RECORDS SHOWN |
Content starts

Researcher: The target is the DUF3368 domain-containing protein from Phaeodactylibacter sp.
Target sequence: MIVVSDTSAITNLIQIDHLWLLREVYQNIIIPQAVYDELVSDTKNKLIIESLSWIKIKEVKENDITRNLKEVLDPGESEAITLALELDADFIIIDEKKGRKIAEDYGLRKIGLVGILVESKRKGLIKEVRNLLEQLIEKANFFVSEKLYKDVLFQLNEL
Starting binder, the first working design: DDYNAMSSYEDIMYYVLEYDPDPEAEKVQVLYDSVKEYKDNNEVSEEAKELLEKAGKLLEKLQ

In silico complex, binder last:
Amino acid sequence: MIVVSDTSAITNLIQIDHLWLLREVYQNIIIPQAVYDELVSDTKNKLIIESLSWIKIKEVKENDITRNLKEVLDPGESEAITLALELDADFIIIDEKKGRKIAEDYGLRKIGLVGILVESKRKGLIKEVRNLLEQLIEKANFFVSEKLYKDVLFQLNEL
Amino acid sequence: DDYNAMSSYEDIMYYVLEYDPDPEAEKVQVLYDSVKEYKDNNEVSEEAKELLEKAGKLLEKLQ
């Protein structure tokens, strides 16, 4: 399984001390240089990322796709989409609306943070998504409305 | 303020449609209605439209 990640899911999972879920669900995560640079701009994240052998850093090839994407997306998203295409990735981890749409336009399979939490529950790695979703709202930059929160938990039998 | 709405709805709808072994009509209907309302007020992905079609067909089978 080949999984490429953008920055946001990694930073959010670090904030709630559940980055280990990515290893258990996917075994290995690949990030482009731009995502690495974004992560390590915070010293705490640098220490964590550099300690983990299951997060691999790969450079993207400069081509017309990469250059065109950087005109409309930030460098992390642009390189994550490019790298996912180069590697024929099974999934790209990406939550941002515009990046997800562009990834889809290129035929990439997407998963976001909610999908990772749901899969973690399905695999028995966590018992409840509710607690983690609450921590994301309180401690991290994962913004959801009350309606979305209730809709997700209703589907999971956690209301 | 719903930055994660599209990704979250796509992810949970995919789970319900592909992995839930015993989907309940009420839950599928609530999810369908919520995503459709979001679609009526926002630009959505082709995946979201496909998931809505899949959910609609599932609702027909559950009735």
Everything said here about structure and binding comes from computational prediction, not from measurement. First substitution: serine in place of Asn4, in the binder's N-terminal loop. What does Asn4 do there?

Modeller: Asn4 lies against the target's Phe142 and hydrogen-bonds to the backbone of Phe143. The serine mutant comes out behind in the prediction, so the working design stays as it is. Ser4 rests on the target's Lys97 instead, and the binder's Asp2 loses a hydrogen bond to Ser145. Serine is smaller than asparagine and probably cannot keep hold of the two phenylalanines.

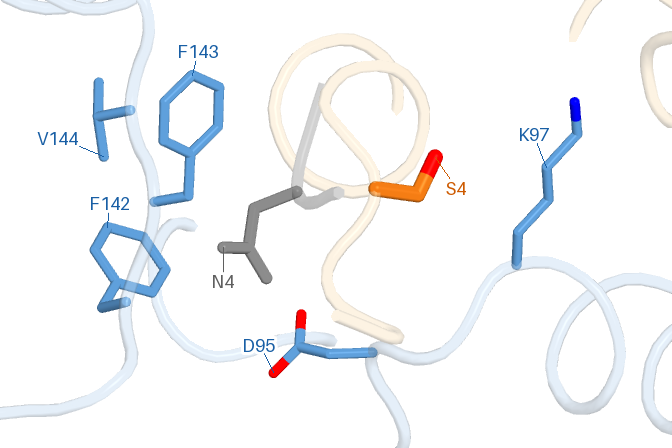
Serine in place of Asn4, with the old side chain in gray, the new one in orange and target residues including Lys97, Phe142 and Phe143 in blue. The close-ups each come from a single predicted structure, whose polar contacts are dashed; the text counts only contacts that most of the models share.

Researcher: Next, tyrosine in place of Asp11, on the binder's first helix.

Content ends

Which lines of the data include the word "MIVVSDTSAITNLIQIDHLWLLREVYQNIIIPQAVYDELVSDTKNKLIIESLSWIKIKEVKENDITRNLKEVLDPGESEAITLALELDADFIIIDEKKGRKIAEDYGLRKIGLVGILVESKRKGLIKEVRNLLEQLIEKANFFVSEKLYKDVLFQLNEL"? Copy each one.

Target sequence: MIVVSDTSAITNLIQIDHLWLLREVYQNIIIPQAVYDELVSDTKNKLIIESLSWIKIKEVKENDITRNLKEVLDPGESEAITLALELDADFIIIDEKKGRKIAEDYGLRKIGLVGILVESKRKGLIKEVRNLLEQLIEKANFFVSEKLYKDVLFQLNEL
Amino acid sequence: MIVVSDTSAITNLIQIDHLWLLREVYQNIIIPQAVYDELVSDTKNKLIIESLSWIKIKEVKENDITRNLKEVLDPGESEAITLALELDADFIIIDEKKGRKIAEDYGLRKIGLVGILVESKRKGLIKEVRNLLEQLIEKANFFVSEKLYKDVLFQLNEL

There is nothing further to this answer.